Chinese airliners have returned to profitability and are expecting an improved 2010 Q1. China Southern Airlines (HKG:1055) and China Eastern Airlines (HKG:0670) rose 3.3% and 3.2%, respectively.
But steel, metal and construction material stocks suffered both in Hong Kong and Shanghai.
Insurers outperformed in Shanghai despite a negative market sentiment. Shares of Ping An Insurance (SHA:601318) advanced +2.9% followed by China Pacific Insurance (SHA:601601). China Life Insurance (SHA:601628) rose +0.4% as earnings have started to roll in. China Pacific reported better-than-expected 2009 results and guided higher for 2010.
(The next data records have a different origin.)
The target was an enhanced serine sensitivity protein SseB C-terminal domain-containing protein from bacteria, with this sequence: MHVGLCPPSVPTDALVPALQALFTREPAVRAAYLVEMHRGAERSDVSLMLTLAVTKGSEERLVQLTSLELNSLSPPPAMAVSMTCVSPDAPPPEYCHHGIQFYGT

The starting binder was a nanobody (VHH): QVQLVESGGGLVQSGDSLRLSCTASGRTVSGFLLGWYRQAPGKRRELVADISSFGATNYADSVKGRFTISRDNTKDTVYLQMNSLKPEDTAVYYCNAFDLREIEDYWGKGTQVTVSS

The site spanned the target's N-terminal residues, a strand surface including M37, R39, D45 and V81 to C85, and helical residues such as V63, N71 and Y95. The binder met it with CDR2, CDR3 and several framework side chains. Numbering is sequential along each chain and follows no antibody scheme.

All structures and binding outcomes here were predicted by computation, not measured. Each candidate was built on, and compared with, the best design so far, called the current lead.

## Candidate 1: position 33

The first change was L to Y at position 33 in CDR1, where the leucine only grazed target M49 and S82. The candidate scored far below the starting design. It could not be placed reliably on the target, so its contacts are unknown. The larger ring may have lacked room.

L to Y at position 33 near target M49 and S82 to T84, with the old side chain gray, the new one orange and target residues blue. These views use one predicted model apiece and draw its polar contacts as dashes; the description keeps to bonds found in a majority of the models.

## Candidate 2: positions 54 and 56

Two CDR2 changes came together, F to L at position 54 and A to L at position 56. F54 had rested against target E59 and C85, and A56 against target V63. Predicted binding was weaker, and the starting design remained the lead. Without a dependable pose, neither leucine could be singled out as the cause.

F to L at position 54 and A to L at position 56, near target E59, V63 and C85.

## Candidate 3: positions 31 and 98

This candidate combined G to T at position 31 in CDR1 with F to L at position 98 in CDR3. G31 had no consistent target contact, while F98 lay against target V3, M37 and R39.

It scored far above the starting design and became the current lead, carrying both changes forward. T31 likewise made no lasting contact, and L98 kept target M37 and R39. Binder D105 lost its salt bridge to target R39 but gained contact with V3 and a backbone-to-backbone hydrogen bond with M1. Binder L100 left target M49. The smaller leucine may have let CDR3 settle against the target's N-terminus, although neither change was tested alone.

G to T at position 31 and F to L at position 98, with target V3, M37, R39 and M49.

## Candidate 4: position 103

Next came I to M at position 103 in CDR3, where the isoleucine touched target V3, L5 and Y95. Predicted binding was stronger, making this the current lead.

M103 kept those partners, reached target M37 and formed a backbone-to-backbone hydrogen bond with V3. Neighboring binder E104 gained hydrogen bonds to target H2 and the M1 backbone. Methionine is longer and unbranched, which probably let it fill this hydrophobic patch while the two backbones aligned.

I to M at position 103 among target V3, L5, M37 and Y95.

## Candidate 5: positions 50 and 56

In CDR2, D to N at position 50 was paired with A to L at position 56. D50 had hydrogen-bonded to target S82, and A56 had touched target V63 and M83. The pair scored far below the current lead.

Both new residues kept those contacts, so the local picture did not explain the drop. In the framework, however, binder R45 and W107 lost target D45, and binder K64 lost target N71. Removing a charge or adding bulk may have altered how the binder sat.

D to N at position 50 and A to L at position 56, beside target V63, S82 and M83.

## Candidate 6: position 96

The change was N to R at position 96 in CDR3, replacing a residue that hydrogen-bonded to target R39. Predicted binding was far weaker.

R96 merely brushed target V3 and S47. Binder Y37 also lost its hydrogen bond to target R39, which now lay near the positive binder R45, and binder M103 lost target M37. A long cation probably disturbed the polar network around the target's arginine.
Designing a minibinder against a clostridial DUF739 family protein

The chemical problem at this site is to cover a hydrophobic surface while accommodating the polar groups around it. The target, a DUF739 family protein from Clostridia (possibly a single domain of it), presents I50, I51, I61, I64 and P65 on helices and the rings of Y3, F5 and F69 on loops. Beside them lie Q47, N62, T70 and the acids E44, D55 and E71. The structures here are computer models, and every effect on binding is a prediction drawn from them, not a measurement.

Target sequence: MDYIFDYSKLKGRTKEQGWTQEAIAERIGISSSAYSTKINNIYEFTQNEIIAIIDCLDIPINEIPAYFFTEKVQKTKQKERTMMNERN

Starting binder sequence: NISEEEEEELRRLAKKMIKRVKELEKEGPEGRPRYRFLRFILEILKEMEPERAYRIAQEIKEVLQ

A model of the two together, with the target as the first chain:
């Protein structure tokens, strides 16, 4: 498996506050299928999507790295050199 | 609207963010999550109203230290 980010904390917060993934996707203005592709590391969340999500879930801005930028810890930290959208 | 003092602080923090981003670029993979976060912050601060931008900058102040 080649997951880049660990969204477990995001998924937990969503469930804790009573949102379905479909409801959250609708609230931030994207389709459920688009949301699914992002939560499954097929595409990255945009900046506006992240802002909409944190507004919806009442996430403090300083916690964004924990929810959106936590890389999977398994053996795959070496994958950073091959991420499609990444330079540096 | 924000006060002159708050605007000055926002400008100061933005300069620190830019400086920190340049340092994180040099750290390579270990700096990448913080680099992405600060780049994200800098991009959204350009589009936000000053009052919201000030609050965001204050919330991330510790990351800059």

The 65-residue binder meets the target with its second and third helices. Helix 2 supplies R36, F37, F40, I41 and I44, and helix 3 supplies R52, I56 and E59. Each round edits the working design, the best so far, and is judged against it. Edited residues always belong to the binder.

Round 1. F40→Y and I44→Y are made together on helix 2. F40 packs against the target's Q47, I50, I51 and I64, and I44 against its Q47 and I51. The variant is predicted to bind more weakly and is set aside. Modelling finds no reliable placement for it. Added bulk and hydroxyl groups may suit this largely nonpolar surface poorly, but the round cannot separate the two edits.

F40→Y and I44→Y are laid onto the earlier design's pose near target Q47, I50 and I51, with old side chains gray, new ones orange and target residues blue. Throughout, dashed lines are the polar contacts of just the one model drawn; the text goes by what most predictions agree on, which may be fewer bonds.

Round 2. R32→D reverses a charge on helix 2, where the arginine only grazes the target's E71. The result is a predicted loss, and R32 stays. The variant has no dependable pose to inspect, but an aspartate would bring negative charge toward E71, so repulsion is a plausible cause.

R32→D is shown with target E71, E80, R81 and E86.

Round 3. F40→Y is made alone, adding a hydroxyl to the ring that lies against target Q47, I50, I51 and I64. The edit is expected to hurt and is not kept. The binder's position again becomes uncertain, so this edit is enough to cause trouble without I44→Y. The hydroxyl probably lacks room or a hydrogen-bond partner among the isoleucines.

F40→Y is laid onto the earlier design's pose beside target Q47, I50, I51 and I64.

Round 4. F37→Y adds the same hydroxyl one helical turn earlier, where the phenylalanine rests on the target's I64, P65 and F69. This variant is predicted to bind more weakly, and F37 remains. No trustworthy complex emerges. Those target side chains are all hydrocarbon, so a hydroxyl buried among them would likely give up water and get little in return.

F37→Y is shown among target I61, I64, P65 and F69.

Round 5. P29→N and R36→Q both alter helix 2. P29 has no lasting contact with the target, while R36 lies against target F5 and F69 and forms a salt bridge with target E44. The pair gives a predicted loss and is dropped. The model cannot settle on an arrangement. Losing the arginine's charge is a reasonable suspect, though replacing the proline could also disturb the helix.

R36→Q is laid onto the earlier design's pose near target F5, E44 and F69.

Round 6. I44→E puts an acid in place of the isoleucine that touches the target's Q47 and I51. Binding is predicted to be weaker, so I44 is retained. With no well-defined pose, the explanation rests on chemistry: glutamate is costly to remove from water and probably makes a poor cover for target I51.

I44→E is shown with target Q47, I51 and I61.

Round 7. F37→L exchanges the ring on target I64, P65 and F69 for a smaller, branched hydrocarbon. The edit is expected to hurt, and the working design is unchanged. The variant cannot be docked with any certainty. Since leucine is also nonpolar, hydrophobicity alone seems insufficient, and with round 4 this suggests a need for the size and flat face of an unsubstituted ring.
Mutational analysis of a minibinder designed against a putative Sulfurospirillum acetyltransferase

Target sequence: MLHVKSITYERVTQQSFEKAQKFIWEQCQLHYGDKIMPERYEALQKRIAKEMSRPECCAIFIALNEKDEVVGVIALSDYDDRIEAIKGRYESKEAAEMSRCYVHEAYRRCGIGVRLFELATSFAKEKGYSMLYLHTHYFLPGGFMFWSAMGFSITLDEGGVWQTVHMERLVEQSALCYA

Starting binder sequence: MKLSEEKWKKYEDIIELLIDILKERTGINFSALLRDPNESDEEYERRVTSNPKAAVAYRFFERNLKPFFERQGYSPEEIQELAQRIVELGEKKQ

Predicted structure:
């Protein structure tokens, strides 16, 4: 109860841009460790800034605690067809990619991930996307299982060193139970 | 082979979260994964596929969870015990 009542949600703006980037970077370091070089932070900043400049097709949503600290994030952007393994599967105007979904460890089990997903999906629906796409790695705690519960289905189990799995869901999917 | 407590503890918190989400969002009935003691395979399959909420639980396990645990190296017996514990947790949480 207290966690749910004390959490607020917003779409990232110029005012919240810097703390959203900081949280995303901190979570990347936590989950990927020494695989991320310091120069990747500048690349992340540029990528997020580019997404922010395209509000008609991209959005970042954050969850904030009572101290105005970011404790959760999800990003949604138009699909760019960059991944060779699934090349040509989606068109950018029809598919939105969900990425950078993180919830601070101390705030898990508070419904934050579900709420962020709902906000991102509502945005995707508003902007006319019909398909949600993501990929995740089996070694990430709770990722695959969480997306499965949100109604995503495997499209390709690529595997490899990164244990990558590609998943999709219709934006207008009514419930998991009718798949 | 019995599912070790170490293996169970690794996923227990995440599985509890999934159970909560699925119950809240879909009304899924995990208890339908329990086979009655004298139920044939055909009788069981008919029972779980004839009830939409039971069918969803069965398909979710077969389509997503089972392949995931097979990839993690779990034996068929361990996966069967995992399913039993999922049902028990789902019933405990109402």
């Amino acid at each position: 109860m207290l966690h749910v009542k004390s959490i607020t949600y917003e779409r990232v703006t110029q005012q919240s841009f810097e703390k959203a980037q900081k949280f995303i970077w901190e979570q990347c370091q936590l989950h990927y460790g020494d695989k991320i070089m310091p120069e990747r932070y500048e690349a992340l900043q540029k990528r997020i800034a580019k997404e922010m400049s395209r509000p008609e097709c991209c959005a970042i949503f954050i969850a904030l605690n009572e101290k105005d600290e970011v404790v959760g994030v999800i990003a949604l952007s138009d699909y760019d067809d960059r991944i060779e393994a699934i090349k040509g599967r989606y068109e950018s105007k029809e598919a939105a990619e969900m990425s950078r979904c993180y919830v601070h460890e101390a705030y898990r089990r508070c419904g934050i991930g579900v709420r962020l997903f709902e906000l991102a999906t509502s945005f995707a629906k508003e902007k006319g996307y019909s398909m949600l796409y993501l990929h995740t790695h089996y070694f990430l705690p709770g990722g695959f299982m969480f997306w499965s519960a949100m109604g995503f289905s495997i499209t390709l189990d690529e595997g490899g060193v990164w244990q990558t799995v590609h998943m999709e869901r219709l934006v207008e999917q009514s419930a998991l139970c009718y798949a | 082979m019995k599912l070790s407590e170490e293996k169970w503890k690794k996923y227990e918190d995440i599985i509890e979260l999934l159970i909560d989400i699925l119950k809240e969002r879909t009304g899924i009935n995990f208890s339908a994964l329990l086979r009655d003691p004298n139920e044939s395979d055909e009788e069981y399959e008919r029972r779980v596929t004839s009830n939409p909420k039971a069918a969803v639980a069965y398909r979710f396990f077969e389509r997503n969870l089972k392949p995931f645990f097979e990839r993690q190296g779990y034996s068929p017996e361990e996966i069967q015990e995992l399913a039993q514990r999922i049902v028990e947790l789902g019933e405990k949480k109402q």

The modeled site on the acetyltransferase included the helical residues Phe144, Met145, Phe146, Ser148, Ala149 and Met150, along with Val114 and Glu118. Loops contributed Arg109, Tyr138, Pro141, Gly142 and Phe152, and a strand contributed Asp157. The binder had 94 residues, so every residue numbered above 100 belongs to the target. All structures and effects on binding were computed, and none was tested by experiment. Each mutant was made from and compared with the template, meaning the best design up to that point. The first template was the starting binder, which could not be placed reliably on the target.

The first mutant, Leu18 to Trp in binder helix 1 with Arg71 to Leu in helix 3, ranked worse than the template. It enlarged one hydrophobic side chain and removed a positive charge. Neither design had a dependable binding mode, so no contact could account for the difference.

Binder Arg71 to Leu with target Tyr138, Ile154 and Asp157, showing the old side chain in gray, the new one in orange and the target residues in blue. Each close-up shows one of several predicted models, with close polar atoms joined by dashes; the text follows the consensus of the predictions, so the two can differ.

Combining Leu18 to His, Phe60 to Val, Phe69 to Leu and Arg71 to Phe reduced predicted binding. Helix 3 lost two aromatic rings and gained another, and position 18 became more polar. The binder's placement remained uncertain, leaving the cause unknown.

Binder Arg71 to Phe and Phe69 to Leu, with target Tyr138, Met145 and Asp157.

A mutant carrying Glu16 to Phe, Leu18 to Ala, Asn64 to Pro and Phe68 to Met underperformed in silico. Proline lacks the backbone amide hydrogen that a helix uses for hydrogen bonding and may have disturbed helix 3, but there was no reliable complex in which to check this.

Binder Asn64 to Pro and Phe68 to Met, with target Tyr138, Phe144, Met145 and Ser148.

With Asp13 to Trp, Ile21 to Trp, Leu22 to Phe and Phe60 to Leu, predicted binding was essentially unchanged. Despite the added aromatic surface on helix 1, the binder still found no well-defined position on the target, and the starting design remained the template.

Chinese shares listed in U.S. equity markets have fallen significantly over the last two days. The number of Chinese ADRs trading below 50-DMA and 20-DMA have experienced a significant contraction. However index futures point to a higher open, suggesting the bottom is near for Chinese stocks. The low number of overbought and oversold China plays suggests a recovery will be universal.
The dramatic contraction of the Shanghai Composite Index (SHA:000001) is depicted by the following chart. The Chinese real estate ETF (NYSE:HAO) has been suffering along with the Morgan Stanley China Fund (NYSE:CAF), and for a reason. The rest of key indices and indicators have been trading in a much narrower range.